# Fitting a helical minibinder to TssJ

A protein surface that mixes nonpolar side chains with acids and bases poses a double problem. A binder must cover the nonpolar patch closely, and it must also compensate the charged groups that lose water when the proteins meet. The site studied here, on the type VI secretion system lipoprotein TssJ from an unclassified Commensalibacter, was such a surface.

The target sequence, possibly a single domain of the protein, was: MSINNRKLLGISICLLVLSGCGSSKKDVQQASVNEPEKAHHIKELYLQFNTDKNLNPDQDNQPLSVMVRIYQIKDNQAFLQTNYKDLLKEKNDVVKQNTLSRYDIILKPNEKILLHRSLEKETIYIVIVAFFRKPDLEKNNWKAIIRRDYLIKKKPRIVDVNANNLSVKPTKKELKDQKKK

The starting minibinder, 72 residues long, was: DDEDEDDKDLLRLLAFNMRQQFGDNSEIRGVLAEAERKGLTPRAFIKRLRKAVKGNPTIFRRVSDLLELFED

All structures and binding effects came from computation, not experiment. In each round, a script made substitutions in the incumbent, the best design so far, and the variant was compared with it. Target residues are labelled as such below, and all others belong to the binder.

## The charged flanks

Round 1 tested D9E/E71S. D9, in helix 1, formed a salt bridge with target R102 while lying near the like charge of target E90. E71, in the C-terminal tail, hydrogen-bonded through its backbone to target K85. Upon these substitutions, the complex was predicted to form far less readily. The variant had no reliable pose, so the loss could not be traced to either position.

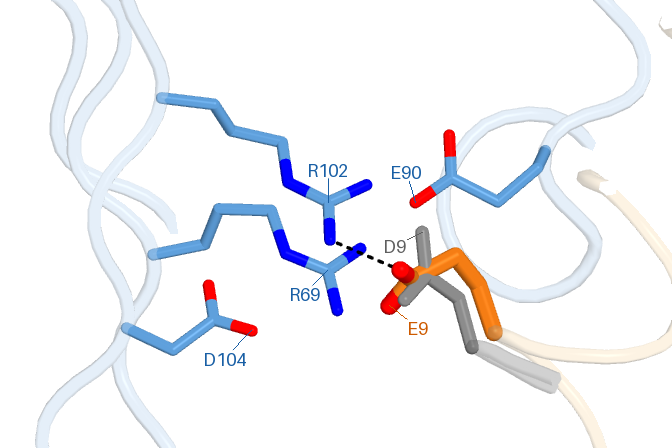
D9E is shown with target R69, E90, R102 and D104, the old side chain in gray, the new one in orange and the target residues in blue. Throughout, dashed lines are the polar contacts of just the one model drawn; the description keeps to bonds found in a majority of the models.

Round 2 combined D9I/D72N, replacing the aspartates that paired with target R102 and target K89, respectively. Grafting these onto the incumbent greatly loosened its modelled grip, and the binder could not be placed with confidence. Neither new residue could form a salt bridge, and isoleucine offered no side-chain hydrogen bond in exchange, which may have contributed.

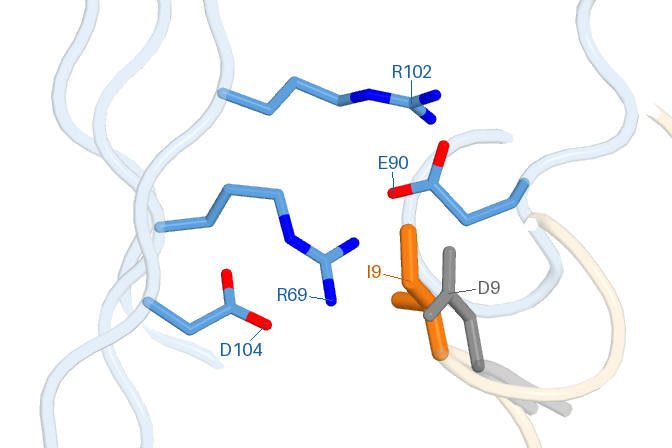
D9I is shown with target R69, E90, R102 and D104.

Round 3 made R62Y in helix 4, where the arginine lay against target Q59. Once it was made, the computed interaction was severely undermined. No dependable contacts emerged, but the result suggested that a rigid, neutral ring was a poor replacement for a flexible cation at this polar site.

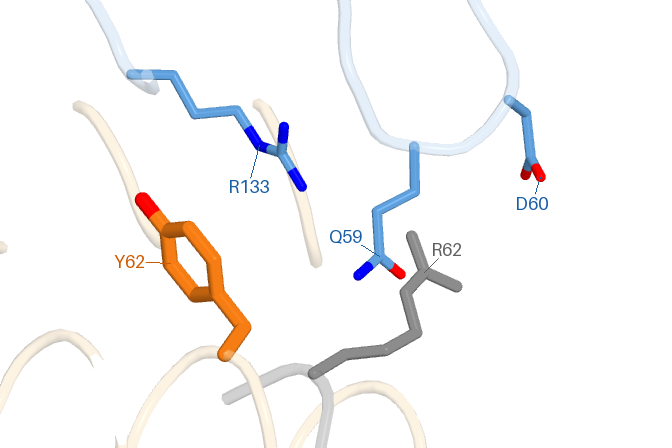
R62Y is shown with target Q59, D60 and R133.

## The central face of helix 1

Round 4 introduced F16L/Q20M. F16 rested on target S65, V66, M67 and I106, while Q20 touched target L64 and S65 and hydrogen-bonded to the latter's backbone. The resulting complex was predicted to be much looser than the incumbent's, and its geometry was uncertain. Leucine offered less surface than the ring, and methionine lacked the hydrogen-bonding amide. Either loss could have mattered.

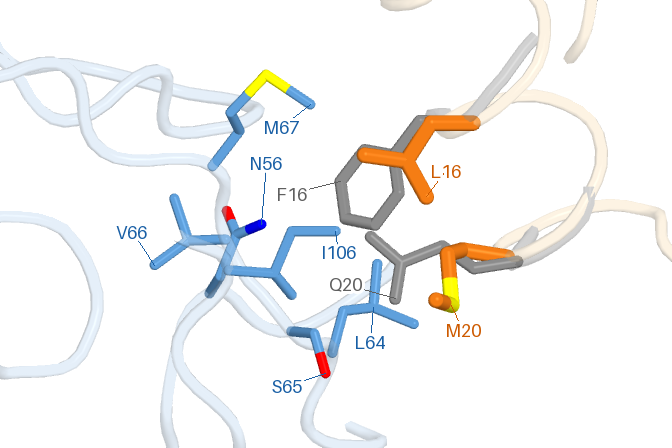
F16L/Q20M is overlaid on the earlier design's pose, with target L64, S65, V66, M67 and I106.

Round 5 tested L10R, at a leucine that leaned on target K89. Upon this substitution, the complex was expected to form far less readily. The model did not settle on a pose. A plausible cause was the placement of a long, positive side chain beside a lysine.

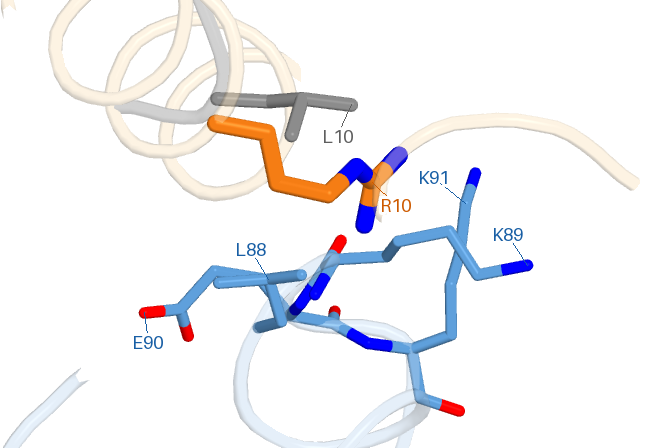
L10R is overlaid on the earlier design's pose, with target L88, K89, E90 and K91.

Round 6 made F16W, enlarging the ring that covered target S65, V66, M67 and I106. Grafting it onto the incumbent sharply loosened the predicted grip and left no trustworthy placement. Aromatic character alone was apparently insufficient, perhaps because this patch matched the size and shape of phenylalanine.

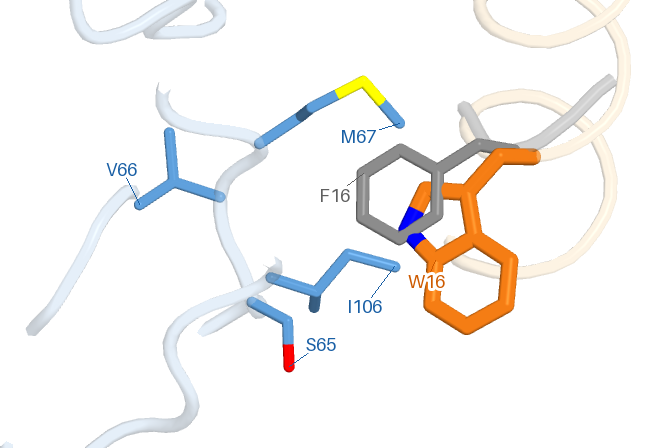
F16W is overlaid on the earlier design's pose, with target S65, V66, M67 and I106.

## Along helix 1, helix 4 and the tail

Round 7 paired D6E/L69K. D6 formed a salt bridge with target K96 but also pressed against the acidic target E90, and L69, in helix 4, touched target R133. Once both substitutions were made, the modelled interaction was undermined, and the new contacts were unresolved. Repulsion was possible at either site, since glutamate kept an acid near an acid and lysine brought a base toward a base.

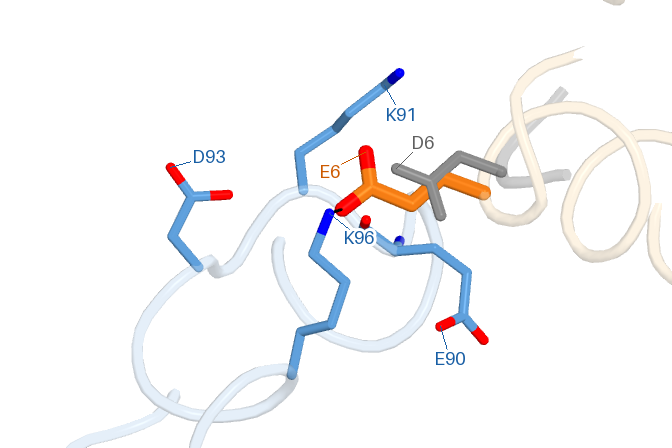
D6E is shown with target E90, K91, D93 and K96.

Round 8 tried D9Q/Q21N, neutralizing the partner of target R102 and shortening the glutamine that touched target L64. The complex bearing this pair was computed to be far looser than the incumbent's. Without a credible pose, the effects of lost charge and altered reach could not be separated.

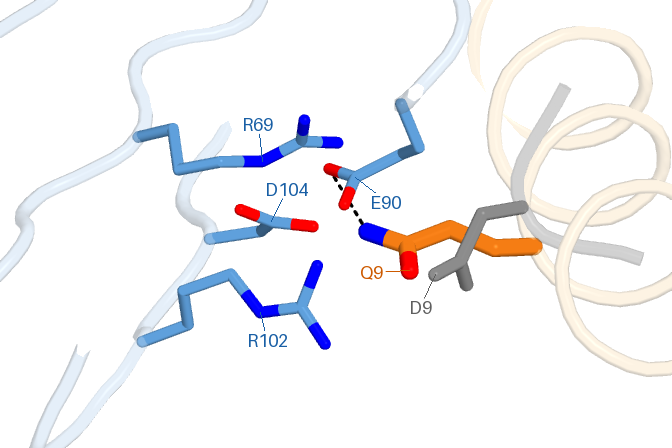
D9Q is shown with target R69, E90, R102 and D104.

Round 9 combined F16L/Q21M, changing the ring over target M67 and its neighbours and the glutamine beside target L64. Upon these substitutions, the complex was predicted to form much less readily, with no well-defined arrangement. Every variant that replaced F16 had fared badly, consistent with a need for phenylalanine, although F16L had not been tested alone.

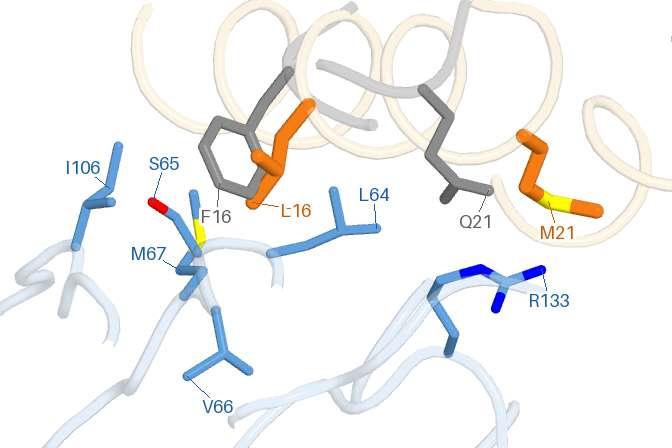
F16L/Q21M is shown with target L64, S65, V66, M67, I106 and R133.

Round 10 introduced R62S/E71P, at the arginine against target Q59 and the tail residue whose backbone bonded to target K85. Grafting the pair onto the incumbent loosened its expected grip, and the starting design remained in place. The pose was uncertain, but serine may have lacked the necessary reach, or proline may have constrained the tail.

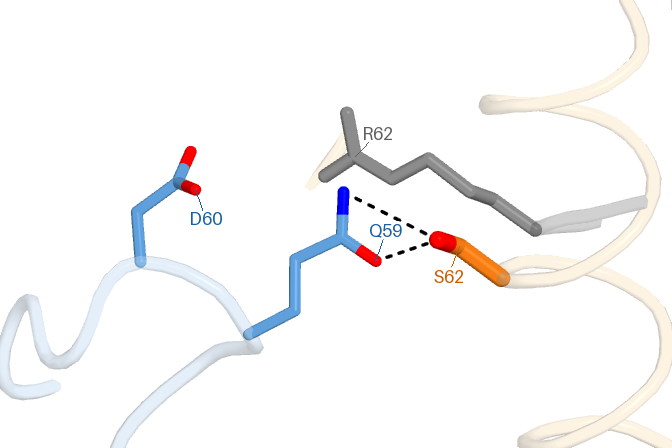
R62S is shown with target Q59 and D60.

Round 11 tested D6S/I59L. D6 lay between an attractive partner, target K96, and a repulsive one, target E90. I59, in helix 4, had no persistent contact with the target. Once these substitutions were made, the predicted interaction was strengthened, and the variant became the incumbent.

_Required action_.
Copy each line of the listing that holds the word "paired".

_Problem solution_.
Round 2 combined D9I/D72N, replacing the aspartates that paired with target R102 and target K89, respectively. Grafting these onto the incumbent greatly loosened its modelled grip, and the binder could not be placed with confidence. Neither new residue could form a salt bridge, and isoleucine offered no side-chain hydrogen bond in exchange, which may have contributed.
Round 7 paired D6E/L69K. D6 formed a salt bridge with target K96 but also pressed against the acidic target E90, and L69, in helix 4, touched target R133. Once both substitutions were made, the modelled interaction was undermined, and the new contacts were unresolved. Repulsion was possible at either site, since glutamate kept an acid near an acid and lysine brought a base toward a base.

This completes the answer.